Мама приняла руку и поднялась, словно сердясь на Призрака.
— Знаешь, Эмилио, с тех пор как я вышла замуж, я только и делаю, что развенчиваю принцев, и впервые один из них мне в отместку решил проглотить гвоздь.
Призрак тоже встал и улыбался, блестя золотой коронкой.
— Ты нервничаешь, дурочка, и это понятно, — сказал он.— Прими меры предосторожности, о которых я говорил, следи за стулом и держи меня в курсе.
Мама спускалась по мраморной лестнице, твердо постукивая каблуками. Кико шел вниз, держась за ее руку и на каждой ступеньке приставляя одну ногу к другой. На первой площадке он остановился и поднял белокурую головку.
— Доктор вынул гвоздь у меня из животика? — спросил он.
— Конечно, — ответила Мама. — А теперь, чтобы совсем поправиться, ты должен есть спаржу.
Кико сдвинул брови.
— Спаржу? — переспросил он. — Фу, какая гадость!
Увенсеслао, скинув фуражку, открыл перед ними дверцу. Мама откинулась на спинку заднего сиденья и взяла мальчика на руки. На секунду лицо ее омрачилось.
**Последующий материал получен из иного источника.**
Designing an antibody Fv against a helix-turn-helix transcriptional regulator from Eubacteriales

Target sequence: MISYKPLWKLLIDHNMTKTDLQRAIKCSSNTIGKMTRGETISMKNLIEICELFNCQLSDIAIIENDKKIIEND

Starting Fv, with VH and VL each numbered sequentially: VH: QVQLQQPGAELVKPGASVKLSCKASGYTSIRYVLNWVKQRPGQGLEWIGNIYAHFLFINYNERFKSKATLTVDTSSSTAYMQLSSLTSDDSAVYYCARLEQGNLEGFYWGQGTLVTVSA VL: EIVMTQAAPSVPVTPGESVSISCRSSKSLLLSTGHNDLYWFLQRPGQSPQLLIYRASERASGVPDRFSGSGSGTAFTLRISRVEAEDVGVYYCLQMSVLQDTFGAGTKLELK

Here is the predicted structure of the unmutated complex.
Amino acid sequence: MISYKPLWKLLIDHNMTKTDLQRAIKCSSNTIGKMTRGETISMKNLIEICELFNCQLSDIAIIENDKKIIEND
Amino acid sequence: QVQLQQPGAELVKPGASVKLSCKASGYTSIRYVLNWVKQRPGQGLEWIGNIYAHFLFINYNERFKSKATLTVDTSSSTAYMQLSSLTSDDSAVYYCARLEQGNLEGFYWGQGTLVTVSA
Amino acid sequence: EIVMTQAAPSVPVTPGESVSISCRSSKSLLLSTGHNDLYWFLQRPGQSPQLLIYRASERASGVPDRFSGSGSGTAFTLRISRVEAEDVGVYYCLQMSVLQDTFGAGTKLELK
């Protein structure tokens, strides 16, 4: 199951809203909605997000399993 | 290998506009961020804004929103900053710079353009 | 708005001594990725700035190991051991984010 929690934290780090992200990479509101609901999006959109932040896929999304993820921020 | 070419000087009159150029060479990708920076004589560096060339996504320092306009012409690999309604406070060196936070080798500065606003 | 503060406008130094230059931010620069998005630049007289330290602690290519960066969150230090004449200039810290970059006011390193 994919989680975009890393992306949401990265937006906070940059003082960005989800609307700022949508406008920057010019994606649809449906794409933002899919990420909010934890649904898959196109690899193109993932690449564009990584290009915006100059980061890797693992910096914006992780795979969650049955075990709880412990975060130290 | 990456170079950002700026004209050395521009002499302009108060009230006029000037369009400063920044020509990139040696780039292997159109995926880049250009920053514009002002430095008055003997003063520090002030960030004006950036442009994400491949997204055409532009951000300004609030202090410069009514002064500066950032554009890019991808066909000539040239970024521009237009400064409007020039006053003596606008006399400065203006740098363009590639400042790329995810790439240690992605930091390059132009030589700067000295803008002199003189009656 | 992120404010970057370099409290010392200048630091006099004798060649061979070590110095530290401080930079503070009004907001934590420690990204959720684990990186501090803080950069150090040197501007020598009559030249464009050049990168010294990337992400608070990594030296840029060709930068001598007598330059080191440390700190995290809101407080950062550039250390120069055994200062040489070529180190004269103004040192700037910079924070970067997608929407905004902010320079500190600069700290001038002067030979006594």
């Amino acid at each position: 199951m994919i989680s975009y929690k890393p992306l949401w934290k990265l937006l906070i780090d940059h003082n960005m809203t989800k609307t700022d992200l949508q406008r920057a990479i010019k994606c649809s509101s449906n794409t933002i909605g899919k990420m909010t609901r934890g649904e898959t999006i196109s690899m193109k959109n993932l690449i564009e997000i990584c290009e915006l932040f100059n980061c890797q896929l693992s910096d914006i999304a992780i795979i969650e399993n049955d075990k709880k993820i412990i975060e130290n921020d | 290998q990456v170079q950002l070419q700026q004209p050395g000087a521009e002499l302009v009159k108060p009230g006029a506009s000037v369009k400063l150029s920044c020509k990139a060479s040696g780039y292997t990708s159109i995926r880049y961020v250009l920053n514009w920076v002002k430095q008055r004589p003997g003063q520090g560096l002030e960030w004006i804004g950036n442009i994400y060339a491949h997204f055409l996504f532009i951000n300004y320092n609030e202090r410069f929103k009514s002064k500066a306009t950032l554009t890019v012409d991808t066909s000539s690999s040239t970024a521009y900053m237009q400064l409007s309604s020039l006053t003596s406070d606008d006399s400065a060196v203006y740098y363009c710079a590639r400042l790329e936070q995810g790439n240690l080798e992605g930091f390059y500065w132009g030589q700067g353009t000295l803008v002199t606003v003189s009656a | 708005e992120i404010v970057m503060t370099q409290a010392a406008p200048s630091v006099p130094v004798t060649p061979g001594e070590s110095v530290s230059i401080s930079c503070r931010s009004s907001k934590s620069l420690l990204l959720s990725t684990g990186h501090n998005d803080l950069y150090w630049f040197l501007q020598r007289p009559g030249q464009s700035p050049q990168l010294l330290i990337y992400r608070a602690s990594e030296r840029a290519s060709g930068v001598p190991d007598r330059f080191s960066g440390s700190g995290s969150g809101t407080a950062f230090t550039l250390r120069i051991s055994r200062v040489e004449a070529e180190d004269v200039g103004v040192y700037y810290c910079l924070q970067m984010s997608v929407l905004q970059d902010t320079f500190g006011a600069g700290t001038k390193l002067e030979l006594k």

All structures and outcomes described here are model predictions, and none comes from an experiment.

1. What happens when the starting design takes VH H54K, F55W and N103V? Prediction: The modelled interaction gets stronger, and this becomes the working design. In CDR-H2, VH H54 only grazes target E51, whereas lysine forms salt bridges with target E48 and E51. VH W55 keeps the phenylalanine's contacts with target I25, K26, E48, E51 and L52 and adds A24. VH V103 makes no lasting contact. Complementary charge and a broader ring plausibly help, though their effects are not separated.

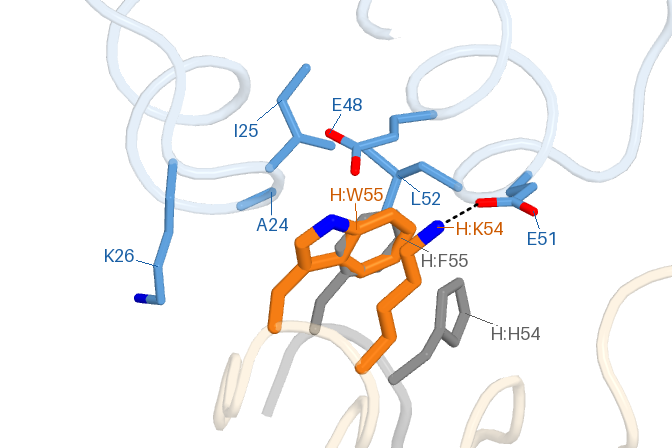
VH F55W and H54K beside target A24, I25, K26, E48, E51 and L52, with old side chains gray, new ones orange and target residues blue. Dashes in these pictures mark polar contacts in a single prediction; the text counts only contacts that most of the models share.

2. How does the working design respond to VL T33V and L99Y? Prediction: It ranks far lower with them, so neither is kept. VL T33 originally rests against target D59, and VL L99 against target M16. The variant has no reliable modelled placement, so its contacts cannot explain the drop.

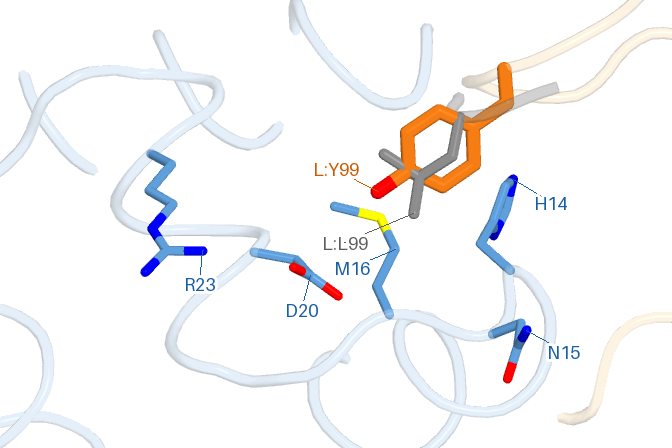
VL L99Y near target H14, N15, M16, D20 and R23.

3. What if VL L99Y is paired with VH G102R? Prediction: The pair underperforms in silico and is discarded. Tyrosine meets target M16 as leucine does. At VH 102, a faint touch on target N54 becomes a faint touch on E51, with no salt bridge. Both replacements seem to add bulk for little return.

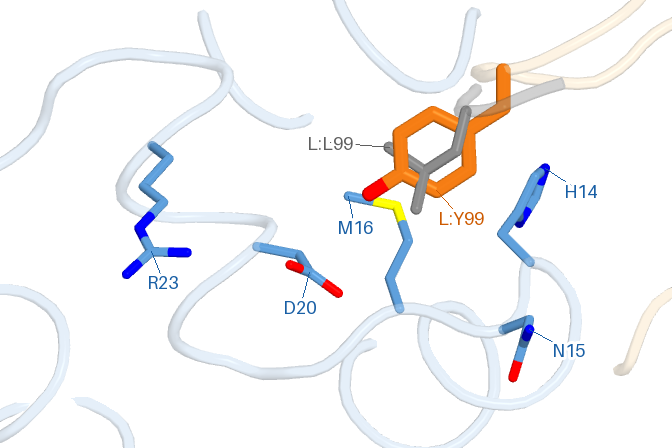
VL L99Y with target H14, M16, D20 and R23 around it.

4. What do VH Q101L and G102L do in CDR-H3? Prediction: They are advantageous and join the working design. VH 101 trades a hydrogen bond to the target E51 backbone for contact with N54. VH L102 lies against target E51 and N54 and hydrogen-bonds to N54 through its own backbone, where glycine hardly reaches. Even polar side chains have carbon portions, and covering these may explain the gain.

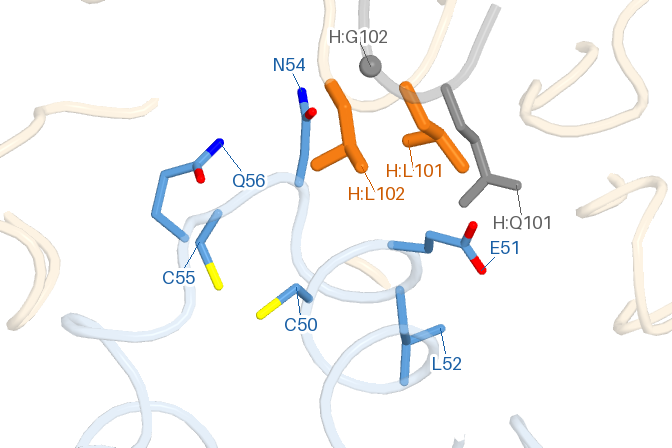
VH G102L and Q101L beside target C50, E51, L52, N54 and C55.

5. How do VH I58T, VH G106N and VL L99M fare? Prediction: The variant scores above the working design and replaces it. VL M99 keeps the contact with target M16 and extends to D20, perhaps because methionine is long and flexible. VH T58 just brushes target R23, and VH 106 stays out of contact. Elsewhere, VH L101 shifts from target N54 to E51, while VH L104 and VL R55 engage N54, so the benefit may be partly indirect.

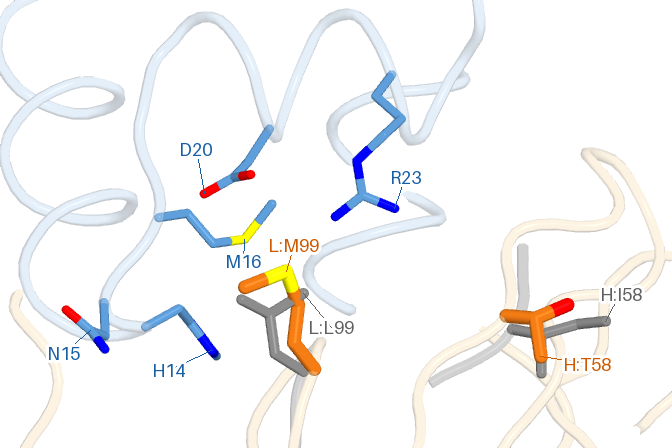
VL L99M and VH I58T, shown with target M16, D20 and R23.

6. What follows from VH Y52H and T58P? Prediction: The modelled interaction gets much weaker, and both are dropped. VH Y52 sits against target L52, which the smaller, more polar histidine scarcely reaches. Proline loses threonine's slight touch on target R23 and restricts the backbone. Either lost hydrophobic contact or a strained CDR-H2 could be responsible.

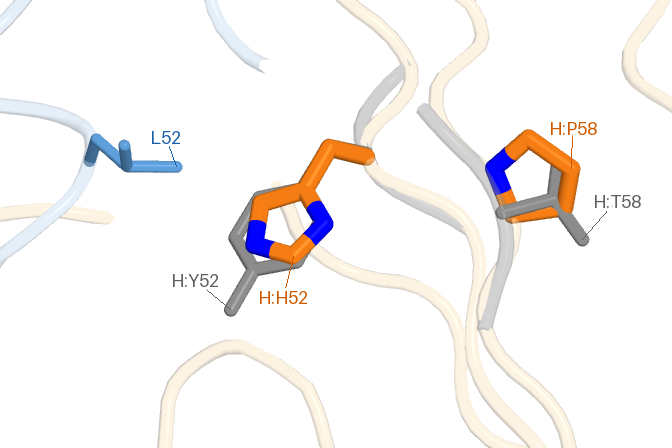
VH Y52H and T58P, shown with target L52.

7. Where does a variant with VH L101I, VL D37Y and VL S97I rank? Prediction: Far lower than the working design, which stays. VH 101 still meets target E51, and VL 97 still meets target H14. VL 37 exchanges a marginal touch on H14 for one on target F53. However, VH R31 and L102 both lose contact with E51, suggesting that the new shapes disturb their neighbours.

Она пощупала его штанишки.
— Ты описался, Кико, — сказала она, и глаза ее посуровели.
— Немножко, — испуганно признал мальчик.
Но Мама подавила недовольство и великодушно улыбнулась.
— Домой, — сказала она шоферу.
И потом добавила, прижав Кико к меховому пальто:
— Это от испуга, правда, малыш? Но ты больше не будешь. Теперь ты тихонько посидишь с мамой и завтра будешь здоров.
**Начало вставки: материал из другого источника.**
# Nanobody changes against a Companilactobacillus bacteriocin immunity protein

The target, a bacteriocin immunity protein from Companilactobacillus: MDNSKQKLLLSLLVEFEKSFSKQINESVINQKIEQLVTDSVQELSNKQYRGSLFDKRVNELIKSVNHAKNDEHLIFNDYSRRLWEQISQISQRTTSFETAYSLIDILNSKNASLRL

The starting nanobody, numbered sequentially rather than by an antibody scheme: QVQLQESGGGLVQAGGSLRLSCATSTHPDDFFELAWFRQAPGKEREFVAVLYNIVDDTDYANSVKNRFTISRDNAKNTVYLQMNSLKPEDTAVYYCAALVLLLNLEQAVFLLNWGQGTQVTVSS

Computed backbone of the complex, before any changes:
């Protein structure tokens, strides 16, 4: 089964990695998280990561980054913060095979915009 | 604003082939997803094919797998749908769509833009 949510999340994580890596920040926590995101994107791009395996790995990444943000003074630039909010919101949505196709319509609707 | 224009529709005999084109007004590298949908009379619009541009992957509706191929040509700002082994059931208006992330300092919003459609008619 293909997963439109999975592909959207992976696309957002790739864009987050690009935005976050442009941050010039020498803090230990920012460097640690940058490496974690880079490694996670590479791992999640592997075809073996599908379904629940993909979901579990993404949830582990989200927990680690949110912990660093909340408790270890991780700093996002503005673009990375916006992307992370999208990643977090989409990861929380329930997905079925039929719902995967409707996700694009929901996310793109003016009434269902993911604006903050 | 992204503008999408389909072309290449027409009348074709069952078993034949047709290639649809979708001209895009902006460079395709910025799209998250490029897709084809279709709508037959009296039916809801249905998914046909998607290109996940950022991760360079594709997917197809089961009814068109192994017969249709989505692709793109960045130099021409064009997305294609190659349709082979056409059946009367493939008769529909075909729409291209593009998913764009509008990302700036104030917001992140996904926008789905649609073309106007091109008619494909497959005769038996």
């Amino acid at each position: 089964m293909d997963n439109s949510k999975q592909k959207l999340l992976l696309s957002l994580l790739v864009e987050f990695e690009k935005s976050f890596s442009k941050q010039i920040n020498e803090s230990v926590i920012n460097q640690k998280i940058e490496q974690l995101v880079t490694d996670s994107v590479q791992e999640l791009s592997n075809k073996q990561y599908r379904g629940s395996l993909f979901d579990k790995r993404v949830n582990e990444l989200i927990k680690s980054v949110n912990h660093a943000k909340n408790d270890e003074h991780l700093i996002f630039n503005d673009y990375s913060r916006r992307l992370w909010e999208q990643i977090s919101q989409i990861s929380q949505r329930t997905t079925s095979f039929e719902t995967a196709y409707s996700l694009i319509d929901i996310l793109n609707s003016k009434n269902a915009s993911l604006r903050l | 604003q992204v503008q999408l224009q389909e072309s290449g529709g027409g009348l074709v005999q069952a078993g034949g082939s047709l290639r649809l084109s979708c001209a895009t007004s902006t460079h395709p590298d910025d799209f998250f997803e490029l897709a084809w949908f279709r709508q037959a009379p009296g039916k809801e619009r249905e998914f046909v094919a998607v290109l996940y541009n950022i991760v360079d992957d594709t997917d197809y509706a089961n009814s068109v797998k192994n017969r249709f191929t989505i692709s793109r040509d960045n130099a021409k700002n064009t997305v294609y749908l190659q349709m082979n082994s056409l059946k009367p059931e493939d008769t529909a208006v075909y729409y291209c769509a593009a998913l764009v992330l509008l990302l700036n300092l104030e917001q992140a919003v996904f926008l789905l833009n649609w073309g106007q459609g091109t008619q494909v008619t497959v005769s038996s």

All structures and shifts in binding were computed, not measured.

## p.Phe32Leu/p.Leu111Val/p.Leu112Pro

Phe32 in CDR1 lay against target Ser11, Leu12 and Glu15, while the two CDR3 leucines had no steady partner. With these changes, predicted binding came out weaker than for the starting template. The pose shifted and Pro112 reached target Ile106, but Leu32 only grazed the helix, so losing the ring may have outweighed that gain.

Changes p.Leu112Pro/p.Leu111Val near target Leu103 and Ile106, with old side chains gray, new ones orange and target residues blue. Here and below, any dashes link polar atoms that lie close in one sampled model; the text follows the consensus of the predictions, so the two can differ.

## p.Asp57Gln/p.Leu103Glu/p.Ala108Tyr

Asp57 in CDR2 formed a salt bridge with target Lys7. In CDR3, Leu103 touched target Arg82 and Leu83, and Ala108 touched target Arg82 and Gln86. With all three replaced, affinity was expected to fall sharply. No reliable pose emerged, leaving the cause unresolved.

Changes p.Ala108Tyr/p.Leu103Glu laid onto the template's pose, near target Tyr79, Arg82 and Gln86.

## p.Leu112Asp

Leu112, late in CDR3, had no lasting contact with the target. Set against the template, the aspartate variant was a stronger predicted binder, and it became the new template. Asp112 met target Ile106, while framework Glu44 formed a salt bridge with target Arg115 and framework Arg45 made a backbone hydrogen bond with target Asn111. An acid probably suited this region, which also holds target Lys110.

Кико прижался белокурой головкой к маминой груди и улыбнулся.
— Ага, — повторил он, — теперь я тихонько посижу и завтра буду здоров, правда, мама?
8 часов вечера
Мама с величавой небрежностью скинула пальто и отдала его Виторе, а та спросила:
— Что сказал доктор, сеньора?
— Что его не видно.
— Чего не видно?
— Какие ты глупости спрашиваешь! Гвоздя, чего же еще.
— Ой, да как же можно его увидеть, если мальчик его проглотил?
— При просвечивании, конечно.
Витора округлила глаза и рот, но ничего не сказала. Она повесила пальто в шкаф и вернулась к мальчику. Снимая с него пальтишко и капор, она приговаривала:
— Поди сюда, разбойник, да ты хуже любого разбойника, прямо наказание какое-то, боже, что за ребенок. С ним страху не оберешься.